Turkish-Israeli peace to change energy balances
Turkish Energy Minister Taner Yıldız said over the weekend that Turkey was ready to work on Iraq’s offer to construct a third oil pipeline between the two countries. There are already two which were constructed between the oil fields near Kirkuk and Mosul, first in 1977 and the second in 1987.
Yıldız had made public the Iraqi offer for a third one late last year (HDN, Dec. 8, 2012) right after Baghdad had denied flight permission to his plane on the way to an oil and gas conference in Arbil, where the headquarters of the Kurdistan Regional Government (KRG) is on Dec. 4. He had said it was Iraqi Oil Minister Abdul Karim Luaibi who had made the offer during a meeting in St.
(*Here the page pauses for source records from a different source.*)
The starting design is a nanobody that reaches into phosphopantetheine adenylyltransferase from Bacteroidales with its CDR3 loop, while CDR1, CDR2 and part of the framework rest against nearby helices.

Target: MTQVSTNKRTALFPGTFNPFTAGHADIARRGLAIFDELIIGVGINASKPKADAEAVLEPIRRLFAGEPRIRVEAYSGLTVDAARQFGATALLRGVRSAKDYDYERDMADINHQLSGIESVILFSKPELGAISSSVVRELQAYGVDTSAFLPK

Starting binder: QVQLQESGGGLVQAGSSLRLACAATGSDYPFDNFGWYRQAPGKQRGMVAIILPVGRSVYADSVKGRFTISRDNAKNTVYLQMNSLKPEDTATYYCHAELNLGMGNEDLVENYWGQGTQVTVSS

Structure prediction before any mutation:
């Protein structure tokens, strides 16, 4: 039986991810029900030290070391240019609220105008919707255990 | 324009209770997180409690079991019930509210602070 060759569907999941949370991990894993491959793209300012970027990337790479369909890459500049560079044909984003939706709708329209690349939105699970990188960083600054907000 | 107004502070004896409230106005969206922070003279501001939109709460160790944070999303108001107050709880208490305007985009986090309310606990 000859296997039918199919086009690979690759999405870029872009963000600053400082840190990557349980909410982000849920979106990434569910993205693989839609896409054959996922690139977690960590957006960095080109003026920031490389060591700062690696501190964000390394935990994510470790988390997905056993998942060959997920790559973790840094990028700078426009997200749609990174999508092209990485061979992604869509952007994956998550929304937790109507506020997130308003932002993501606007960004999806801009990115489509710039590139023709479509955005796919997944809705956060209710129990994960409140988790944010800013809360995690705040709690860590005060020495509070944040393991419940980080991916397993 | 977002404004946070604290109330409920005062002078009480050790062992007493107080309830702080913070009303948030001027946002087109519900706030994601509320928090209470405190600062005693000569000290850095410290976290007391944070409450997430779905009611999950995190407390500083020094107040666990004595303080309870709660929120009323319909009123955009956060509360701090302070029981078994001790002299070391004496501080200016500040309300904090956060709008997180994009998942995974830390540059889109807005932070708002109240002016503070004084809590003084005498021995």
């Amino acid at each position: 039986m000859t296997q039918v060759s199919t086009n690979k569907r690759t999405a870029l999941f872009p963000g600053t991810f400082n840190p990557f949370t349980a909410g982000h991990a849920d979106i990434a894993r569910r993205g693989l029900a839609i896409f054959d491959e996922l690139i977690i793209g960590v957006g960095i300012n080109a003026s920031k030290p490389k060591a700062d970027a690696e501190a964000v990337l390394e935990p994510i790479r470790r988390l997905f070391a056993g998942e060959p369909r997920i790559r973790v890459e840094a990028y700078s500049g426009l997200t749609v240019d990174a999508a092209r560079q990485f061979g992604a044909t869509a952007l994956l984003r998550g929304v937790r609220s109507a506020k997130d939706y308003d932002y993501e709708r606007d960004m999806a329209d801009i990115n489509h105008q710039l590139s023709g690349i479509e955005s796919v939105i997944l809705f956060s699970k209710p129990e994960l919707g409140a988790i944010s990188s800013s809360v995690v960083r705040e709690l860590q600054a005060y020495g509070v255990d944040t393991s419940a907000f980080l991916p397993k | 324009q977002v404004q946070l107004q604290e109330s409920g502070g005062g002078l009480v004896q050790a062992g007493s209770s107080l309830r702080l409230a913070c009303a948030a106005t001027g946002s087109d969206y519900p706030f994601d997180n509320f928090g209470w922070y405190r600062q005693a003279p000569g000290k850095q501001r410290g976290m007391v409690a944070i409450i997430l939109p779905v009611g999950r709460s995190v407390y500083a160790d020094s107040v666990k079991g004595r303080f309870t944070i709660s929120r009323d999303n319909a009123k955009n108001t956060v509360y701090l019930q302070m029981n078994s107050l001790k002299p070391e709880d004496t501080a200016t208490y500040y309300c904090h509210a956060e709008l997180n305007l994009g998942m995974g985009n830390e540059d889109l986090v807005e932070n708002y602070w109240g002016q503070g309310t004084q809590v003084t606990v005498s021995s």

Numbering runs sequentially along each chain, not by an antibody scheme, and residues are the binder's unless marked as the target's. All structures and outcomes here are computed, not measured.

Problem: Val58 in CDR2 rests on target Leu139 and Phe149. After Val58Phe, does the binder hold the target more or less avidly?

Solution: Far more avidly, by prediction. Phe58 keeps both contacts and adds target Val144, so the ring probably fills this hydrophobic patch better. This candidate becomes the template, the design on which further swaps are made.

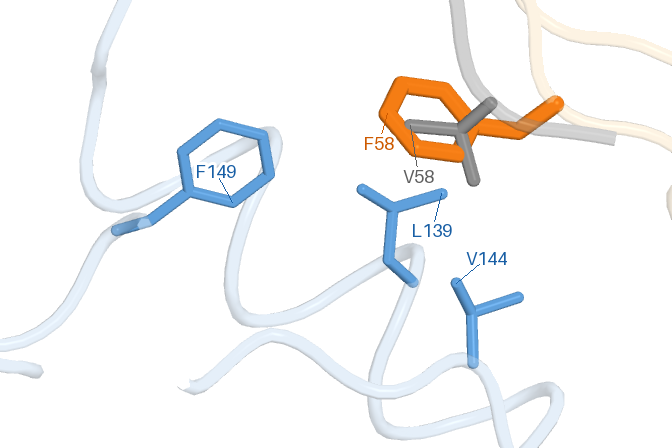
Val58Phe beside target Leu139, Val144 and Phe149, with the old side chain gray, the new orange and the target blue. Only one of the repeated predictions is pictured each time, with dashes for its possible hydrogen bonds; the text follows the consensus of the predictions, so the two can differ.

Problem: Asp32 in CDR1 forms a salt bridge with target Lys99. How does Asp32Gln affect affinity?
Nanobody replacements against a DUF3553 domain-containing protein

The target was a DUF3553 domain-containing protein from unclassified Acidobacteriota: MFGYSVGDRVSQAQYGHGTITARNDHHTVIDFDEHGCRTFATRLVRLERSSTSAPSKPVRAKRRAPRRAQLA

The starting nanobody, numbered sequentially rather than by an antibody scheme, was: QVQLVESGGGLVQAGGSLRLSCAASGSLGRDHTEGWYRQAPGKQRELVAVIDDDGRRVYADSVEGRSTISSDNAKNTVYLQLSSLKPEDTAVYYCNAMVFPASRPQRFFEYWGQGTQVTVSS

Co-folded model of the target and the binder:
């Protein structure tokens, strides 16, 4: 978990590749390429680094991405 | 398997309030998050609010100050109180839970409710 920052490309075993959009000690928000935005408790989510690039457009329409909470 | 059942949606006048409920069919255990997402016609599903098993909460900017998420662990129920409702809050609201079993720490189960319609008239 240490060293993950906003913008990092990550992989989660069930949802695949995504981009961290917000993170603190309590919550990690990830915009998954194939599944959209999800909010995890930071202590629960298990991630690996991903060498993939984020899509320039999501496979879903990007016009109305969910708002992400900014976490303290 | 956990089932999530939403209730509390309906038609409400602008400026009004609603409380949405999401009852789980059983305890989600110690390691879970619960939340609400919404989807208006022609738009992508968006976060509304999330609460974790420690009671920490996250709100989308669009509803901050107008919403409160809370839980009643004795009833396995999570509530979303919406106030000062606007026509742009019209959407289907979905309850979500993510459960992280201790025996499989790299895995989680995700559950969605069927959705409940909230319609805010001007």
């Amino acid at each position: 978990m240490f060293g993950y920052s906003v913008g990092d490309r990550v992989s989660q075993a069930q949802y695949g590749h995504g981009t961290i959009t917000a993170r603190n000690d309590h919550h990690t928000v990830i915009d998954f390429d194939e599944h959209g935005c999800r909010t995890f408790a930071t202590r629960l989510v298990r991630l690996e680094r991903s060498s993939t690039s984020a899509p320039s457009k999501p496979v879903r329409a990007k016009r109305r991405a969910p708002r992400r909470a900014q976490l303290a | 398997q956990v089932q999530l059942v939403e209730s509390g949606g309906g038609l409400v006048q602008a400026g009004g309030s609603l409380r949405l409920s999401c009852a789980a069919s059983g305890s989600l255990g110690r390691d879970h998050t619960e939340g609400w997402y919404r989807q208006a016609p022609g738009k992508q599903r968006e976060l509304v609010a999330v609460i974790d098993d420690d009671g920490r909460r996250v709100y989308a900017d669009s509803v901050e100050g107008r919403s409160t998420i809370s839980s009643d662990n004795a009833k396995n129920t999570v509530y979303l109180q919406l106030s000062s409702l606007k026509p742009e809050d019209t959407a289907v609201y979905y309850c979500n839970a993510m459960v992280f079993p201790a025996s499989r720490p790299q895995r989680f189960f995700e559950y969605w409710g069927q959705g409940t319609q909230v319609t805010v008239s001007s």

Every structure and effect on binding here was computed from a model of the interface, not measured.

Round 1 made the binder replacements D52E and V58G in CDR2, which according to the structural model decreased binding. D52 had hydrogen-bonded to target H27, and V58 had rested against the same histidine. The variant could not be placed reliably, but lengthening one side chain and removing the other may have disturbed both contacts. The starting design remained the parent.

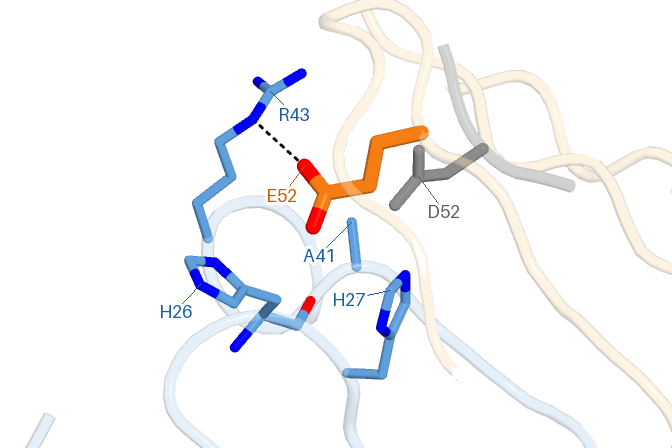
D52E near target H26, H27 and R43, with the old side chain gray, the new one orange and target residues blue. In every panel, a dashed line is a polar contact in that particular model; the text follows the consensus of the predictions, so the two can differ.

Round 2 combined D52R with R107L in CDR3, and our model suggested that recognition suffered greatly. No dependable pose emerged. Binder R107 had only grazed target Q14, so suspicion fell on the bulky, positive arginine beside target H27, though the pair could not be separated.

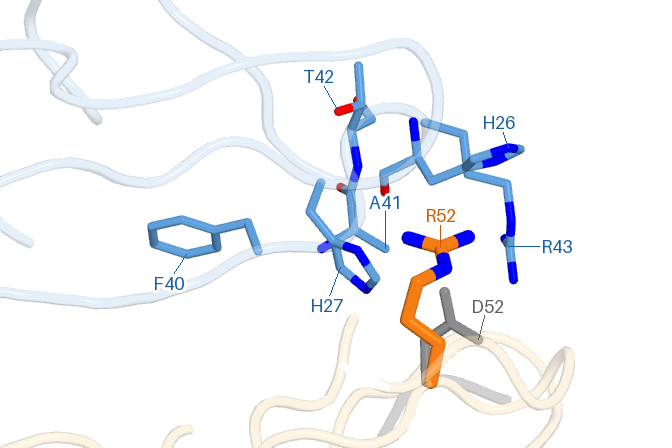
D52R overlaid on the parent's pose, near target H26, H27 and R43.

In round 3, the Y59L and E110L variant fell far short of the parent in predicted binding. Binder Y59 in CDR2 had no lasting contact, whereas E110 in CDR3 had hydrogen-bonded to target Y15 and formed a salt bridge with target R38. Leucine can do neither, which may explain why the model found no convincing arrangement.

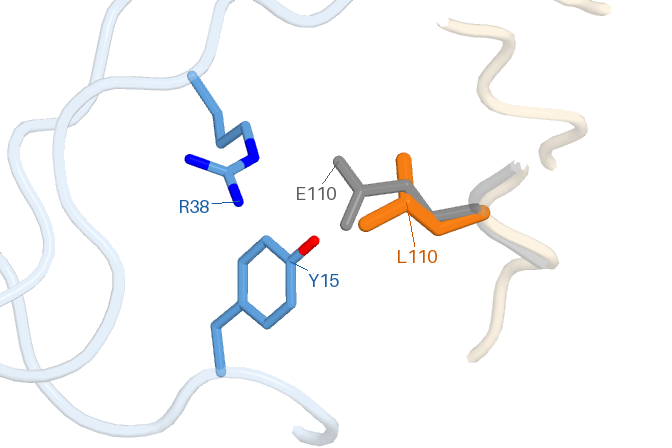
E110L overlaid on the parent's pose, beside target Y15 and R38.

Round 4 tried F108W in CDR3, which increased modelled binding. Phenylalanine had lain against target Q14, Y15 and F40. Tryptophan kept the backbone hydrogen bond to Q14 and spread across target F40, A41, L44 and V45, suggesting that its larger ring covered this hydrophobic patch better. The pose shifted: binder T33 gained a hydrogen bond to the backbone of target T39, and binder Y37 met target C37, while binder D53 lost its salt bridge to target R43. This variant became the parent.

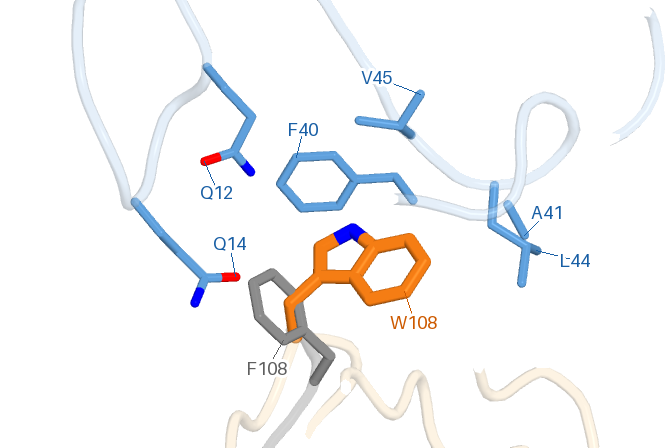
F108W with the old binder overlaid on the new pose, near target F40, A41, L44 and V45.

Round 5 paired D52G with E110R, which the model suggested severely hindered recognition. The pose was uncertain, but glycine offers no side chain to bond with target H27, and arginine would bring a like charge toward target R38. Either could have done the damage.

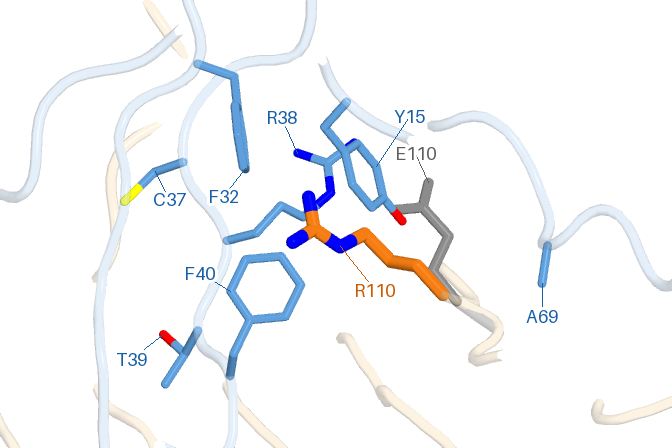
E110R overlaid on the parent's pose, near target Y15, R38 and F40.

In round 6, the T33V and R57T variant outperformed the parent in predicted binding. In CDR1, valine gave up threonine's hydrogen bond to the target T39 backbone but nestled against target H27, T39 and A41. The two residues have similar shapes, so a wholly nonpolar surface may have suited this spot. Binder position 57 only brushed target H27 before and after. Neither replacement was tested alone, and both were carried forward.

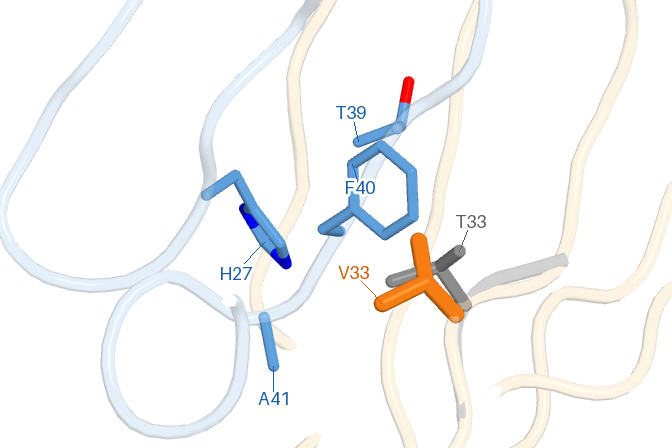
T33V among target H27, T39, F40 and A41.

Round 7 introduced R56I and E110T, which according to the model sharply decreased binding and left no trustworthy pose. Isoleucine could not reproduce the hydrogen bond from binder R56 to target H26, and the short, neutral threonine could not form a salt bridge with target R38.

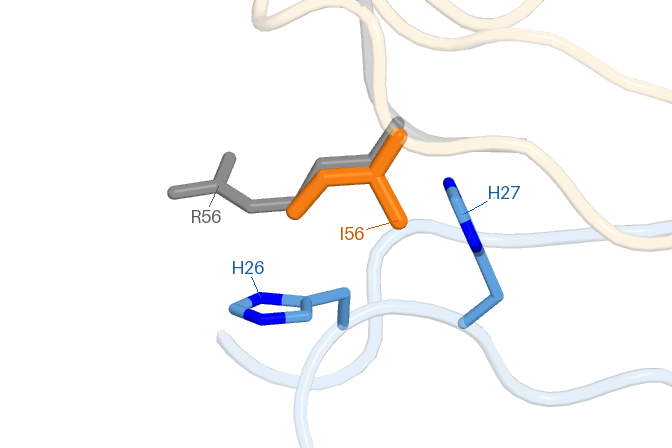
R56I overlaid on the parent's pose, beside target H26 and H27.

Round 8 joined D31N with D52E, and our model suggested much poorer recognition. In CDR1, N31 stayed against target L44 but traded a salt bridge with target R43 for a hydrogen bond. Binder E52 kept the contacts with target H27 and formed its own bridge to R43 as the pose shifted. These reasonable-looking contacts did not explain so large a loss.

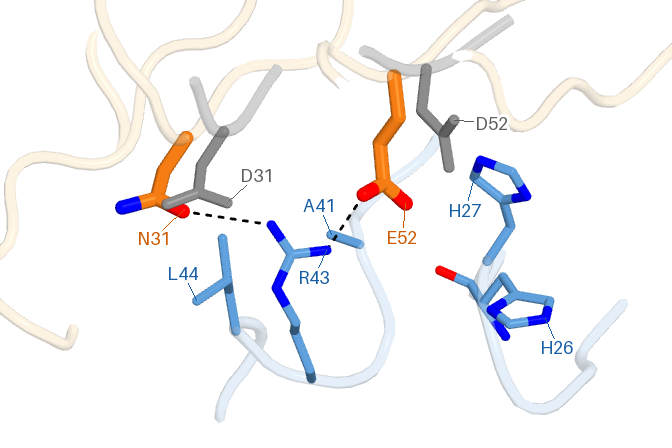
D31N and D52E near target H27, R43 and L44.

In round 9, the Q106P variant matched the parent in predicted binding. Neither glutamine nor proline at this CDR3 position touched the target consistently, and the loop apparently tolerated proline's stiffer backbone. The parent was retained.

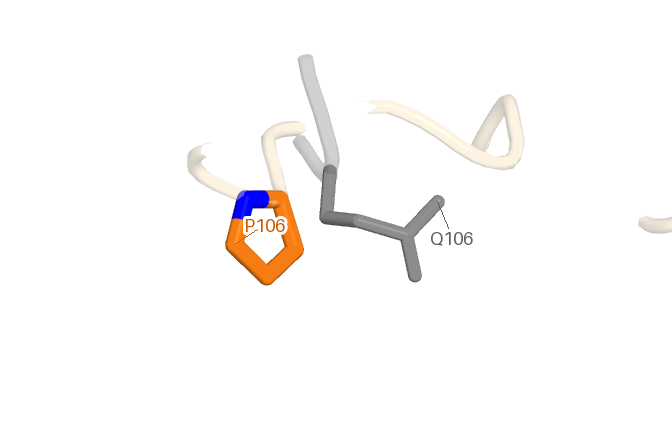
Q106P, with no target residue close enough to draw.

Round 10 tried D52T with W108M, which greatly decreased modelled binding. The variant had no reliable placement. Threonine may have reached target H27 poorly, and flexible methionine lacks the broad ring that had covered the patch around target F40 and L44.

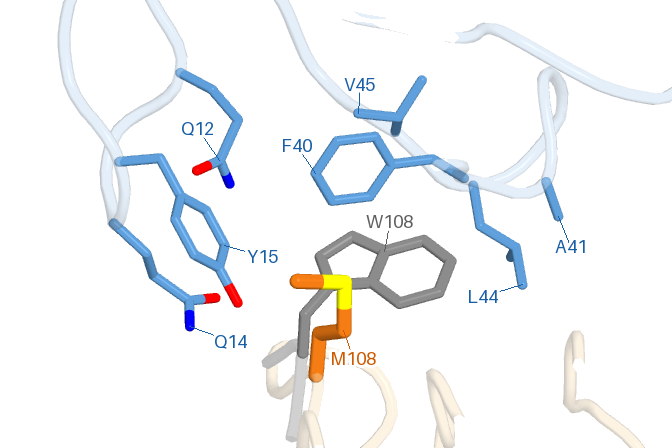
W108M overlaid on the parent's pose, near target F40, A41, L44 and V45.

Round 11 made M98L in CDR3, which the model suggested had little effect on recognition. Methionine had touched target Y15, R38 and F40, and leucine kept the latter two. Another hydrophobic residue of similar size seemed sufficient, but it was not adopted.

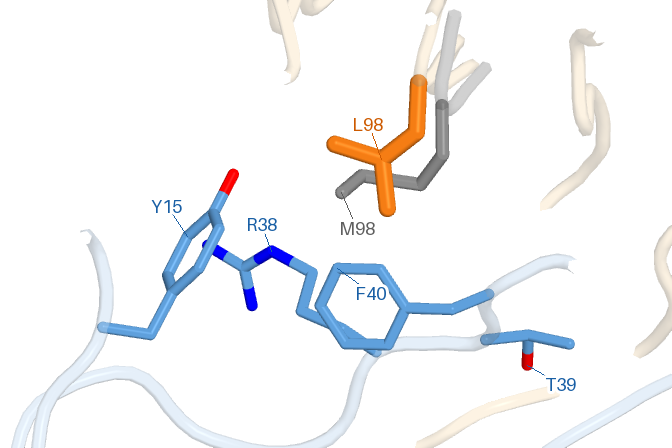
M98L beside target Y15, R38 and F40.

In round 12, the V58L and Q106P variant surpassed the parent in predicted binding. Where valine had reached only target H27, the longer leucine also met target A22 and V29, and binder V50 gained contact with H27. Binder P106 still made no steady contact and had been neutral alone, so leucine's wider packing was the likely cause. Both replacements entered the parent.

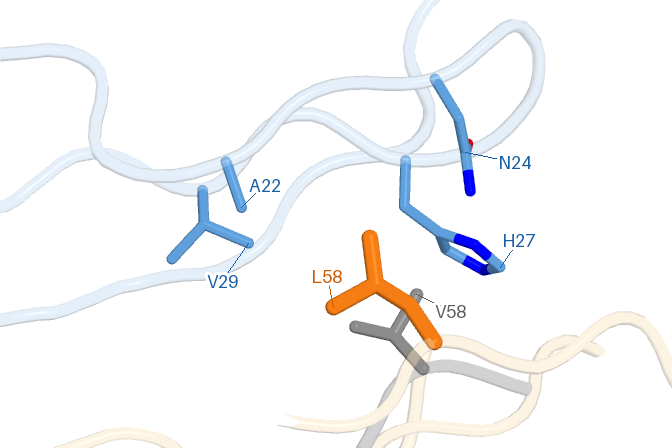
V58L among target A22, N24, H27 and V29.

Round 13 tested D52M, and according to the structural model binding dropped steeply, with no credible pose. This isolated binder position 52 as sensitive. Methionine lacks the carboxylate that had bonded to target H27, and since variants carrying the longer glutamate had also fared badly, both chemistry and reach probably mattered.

Petersburg on June 21 with the justification that increased oil and gas production makes the further use of Basra’s terminals impossible.
Now we are talking about an approximately 1,200-km pipeline (almost the total of the former two) to end up at the Ceyhan oil terminal on the Turkish Mediterranean coast, very near to İncirlik, one of the main NATO bases in the world and also the terminal of the pipeline which brings Azeri oil there via Tbilisi.
If Baghdad follows up on its own proposal, it demonstrates that it plans to diversify the export routes from the Shiite-dominated Basra region, meaning that it will be free of Iranian domination in the Persian Gulf; it will mean a direct oil route to European markets under NATO’s defense umbrella. On the Turkish side, it will be a goodwill gesture to the Nouri al-Maliki government in Baghdad that good relations with the Kurdish region and Turkish investments there do not mean that Turkey favors the division of Iraq, but on the contrary, that Ankara envisions a united Iraq with its all regions and populations together.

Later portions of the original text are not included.